群体聚集活动是指较多数量的人聚在一起活动的情况。西方社会学家称之为“集群行为”、“群众行为”、“集合行为”、“聚众行为”等等。对它的分类观点众多,西方社会学家通常将它们分为“偶合群众”(临时群众)和“常态群众”(遵照已经建立的社会准则或常规进行活动的人群)。我国台湾地区学者刘世林认为,聚众活动可以分为社会性的、经济性的和政治性的三类,并且从群众事件的发生是否有动机将其归纳为临机性的群众事件、计划性的群众事件(又称预谋性的群众事件)、由临机性的群众事件转变为预谋性的群众事件。[1]山东大学学者马广海则认为集群行为分为情境性集群行为和功能性集群行为更为必要。[2]
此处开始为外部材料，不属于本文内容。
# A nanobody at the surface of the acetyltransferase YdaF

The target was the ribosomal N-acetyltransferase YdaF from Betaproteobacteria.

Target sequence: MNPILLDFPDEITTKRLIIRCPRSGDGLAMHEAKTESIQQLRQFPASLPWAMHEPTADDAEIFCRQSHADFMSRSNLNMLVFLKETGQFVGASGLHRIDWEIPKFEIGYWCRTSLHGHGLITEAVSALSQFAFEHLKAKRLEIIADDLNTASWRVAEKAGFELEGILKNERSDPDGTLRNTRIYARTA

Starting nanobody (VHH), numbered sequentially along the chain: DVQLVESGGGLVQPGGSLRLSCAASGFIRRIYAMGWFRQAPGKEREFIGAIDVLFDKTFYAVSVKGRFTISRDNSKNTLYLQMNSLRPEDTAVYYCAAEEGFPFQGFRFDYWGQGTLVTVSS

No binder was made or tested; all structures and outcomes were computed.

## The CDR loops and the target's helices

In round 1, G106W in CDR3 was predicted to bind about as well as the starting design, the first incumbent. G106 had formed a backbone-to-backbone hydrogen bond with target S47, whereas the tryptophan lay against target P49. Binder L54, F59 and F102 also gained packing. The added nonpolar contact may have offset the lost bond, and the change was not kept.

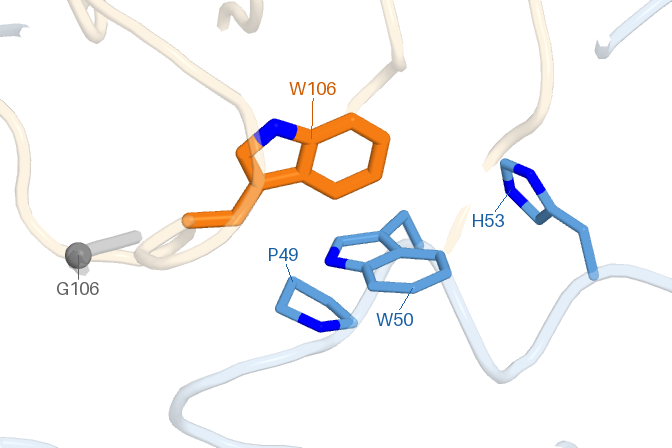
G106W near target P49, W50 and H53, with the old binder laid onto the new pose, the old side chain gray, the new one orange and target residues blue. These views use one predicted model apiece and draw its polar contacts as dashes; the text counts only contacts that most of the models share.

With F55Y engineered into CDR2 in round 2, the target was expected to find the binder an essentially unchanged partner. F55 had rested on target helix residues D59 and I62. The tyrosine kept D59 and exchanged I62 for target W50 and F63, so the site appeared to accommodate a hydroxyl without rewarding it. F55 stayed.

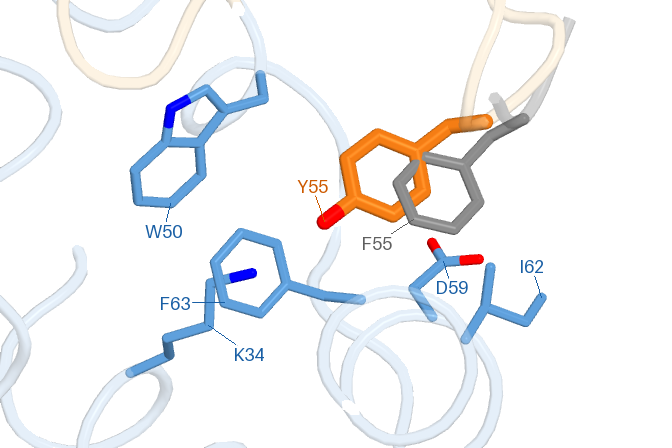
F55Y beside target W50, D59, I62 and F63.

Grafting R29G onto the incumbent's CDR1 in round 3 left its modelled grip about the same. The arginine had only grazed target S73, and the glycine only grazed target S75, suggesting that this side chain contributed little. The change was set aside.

从警察工作的角度看,群体聚集活动首先应当依据合法性分为合法群体聚集活动和非法群体聚集活动两大类,这直接决定着活动的性质,决定着警察是否需要采用直接的武力控制手段。由于聚集活动的性质可能会不断发生变化,对它的界定只能以即时状态来进行判定。对两种分类的细分则可以根据聚集的组织程度进行分类。合法性聚集活动可分为三种:一是固定有组织活动,其聚集属于常态,往往有固定的场所、人员、活动规则、管理方法等,群体之间彼此熟悉,因而风险性也较弱。如:单位召开会议、学校里的学生在一起上课等。二是临时有组织活动,指通过组织者主动召集、动员起来的,成员不固定的临时活动,其成员往往有较为强烈的共同兴趣和情绪体验,风险性较强。如大型社会活动、游行示威等。三是无组织活动,指没有组织者或动员者,事先无明确共同活动计划,因为随机的吸引或简单动员临时聚集在一起,其成员既不固定而且身份隐匿,风险性最强。如:街道上发生交通事故后群众的围观、自发聚集的庆祝或狂欢活动等。非法群体聚集活动根据组织程度也可以分为两类:一是群体性事件,其组织化程度相对较低,但现在也出现了组织化程度加强、人员参与广泛、事态越来越恶劣的趋势;二是骚乱和暴动,其组织化程度较高,成员相对固定,属典型的严重暴力犯罪事件。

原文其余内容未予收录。